Do you instead mean that PPP automatically adds it?
This patch fixes bpf_redirect() to a ppp interface.
Can you give more details? Which kind of packets are you trying to redirect to PPP interfaces?
My ebpf program redirect an IP packet (eth / ip) from a physical ethernet device at ingress to a ppp device at egress.
So you're kind of bridging two incompatible layer two protocols. I see no reason to be surprised if that doesn't work out of the box.
I don't see the difference with a gre or ip tunnel. This kind of "bridging" is supported.
In this case, the bpf_redirect() function should remove the ethernet header from the packet before calling the xmit ppp function.
That's what you need for your specific use case, not necessarily what the code "should" do.
At least, it was my understanding of bpf_redirect() (:
Before my patch, the ppp xmit function adds a ppp header (protocol IP / 0x0021) before the ethernet header. It results to a corrupted packet. After the patch, the ppp xmit function encapsulates the IP packet, as expected.
The problem is to treat the PPP link layer differently from the Ethernet one.
Just try to redirect PPP frames to an Ethernet device. The PPP l2 header isn't going to be stripped, and no Ethernet header will be automatically added.
Before your patch, bridging incompatible L2 protocols just didn't work. After your patch, some combinations work, some don't, Ethernet is handled in one way, PPP in another way. And these inconsistencies are exposed to user space. That's the problem I have with this patch.
To me this looks like a hack to work around the fact that ppp_start_xmit() automatically adds a PPP header. Maybe that's the
It's not an hack, it works like for other kind of devices managed by the function bpf_redirect() / dev_is_mac_header_xmit().
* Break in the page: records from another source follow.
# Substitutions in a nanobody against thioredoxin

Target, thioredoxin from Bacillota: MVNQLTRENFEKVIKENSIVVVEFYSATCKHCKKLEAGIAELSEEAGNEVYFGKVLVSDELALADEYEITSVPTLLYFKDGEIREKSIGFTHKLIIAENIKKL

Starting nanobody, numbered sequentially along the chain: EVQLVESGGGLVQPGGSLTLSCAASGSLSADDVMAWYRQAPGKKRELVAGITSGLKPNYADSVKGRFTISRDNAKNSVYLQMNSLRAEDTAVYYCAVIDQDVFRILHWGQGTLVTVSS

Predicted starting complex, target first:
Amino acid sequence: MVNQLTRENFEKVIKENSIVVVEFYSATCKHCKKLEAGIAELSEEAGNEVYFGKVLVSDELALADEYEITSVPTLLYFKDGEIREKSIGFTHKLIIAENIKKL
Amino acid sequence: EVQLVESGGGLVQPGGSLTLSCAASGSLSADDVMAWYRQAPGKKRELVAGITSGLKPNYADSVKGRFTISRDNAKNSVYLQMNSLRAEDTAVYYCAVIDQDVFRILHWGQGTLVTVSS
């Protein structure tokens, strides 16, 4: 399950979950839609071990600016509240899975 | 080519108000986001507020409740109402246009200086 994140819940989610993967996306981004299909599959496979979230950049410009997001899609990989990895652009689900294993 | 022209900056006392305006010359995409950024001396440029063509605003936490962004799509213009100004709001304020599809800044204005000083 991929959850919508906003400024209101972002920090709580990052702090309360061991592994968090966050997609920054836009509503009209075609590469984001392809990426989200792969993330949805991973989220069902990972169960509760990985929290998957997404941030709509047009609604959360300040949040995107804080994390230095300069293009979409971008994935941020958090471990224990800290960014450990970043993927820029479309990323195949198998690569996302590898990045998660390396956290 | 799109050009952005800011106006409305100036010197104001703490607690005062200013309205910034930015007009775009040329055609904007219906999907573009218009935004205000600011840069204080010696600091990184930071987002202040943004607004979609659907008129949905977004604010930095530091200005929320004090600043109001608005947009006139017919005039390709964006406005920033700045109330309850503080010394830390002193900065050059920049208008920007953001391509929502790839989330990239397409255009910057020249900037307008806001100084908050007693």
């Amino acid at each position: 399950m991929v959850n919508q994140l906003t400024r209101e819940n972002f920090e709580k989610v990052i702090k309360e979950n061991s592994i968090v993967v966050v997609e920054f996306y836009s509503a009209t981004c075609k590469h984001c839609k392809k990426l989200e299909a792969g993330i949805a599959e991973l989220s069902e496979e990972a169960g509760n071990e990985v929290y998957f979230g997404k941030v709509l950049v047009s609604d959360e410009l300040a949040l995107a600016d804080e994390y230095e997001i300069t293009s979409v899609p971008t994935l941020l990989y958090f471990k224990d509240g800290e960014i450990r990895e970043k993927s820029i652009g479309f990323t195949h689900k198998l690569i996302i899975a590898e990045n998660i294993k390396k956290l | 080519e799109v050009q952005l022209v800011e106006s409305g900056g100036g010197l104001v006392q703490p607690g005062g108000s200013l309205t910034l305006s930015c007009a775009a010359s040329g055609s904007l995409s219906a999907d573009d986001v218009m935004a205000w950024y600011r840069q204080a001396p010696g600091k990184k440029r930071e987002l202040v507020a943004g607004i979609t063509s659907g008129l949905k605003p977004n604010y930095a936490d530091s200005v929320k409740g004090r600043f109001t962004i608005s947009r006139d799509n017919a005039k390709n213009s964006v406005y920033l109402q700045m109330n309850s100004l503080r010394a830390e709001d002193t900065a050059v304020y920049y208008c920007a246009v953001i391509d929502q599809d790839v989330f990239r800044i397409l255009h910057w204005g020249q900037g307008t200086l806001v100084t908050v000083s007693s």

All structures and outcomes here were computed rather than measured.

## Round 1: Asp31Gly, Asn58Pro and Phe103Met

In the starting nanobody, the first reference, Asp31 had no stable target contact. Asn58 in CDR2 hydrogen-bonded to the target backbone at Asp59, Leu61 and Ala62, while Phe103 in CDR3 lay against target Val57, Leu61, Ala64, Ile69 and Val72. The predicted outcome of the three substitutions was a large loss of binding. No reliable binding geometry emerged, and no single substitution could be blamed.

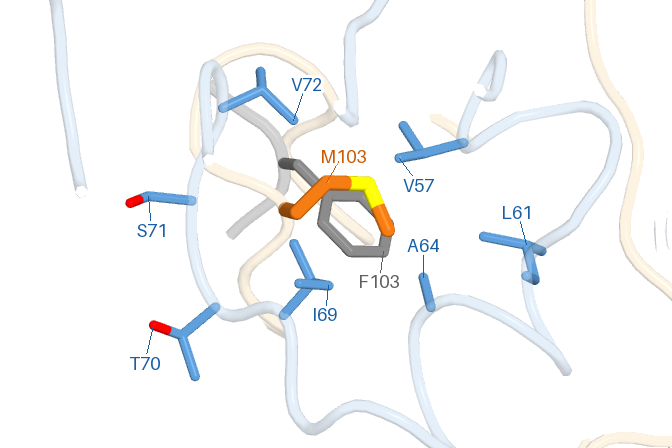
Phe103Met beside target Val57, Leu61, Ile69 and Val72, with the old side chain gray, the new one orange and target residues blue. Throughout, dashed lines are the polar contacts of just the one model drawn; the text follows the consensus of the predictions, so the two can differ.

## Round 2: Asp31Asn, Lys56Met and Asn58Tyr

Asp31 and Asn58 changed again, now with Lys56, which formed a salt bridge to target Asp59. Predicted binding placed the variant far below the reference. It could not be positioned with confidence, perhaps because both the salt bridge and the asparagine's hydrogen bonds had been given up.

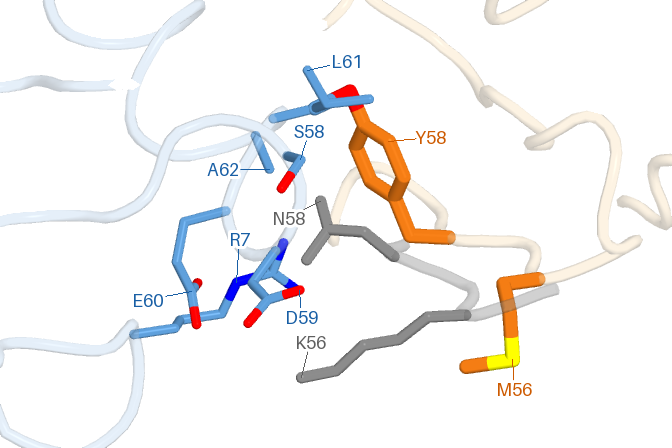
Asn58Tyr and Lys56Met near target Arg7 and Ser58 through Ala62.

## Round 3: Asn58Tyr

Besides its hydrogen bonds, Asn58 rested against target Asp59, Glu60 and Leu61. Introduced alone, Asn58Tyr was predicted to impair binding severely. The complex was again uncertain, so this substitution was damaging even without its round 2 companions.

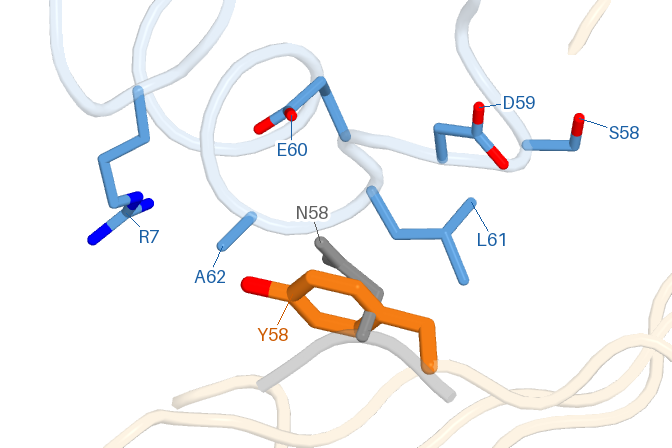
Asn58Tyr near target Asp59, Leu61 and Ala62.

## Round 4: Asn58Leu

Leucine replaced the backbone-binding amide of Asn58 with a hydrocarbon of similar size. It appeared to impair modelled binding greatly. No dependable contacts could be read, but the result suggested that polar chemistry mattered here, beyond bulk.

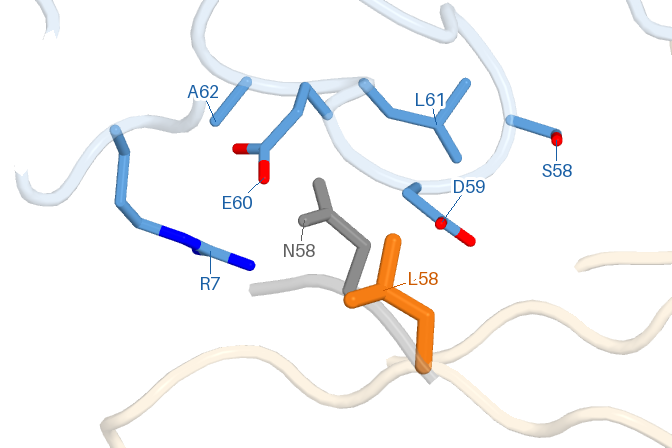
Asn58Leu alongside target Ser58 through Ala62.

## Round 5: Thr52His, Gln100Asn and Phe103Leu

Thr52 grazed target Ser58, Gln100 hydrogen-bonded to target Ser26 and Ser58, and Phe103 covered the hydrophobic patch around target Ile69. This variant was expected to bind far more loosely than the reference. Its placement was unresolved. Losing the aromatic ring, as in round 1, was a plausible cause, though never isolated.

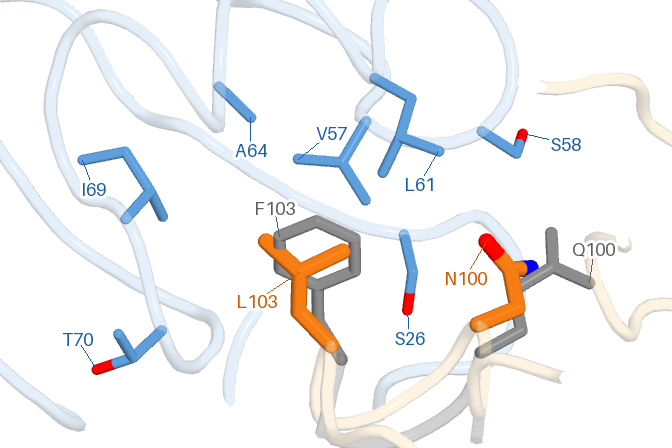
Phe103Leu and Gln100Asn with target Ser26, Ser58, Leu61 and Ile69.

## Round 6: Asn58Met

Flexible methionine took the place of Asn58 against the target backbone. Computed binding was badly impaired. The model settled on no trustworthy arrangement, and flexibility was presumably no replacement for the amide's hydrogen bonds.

I don't think the users of dev_is_mac_header_xmit() (BPF redirect and TC mirred) actually work correctly with any non-Ethernet l2 devices. L3 devices are a bit different because we can test if an skb has a zero-length l2 header.
Hope it's more clear.
Let me be clearer too. As I said, this patch may be the best we can do. Making a proper l2 generic BPF-redirect/TC-mirred might require too much work for the expected gain (how many users of non-Ethernet l2 devices are going to use this). But at least we should make it clear in the commit message and in the code why we're finding it convenient to treat PPP as an l3 device. Like
- /* PPP adds its l2 header automatically in ppp_start_xmit().
* This makes it look like an l3 device to __bpf_redirect() and
* tcf_mirred_init().
*/
- case ARPHRD_PPP:
I better understand your point with this comment, I can add it, no problem. But I fail to see why it is different from a L3 device. ip, gre, etc. tunnels also add automatically another header (ipip.c has dev->addr_len configured to 4, ip6_tunnels.c to 16, etc.). A tcpdump on the physical output interface shows the same kind of packets (the outer hdr (ppp / ip / etc.) followed by the encapsulated packet and a tcpdump on the ppp or ip tunnel device shows only the inner packet.
Without my patch, a redirect from a ppp interface to another ppp interface would have the same problem.
I will be off for 15 days, I will come back on this when I return.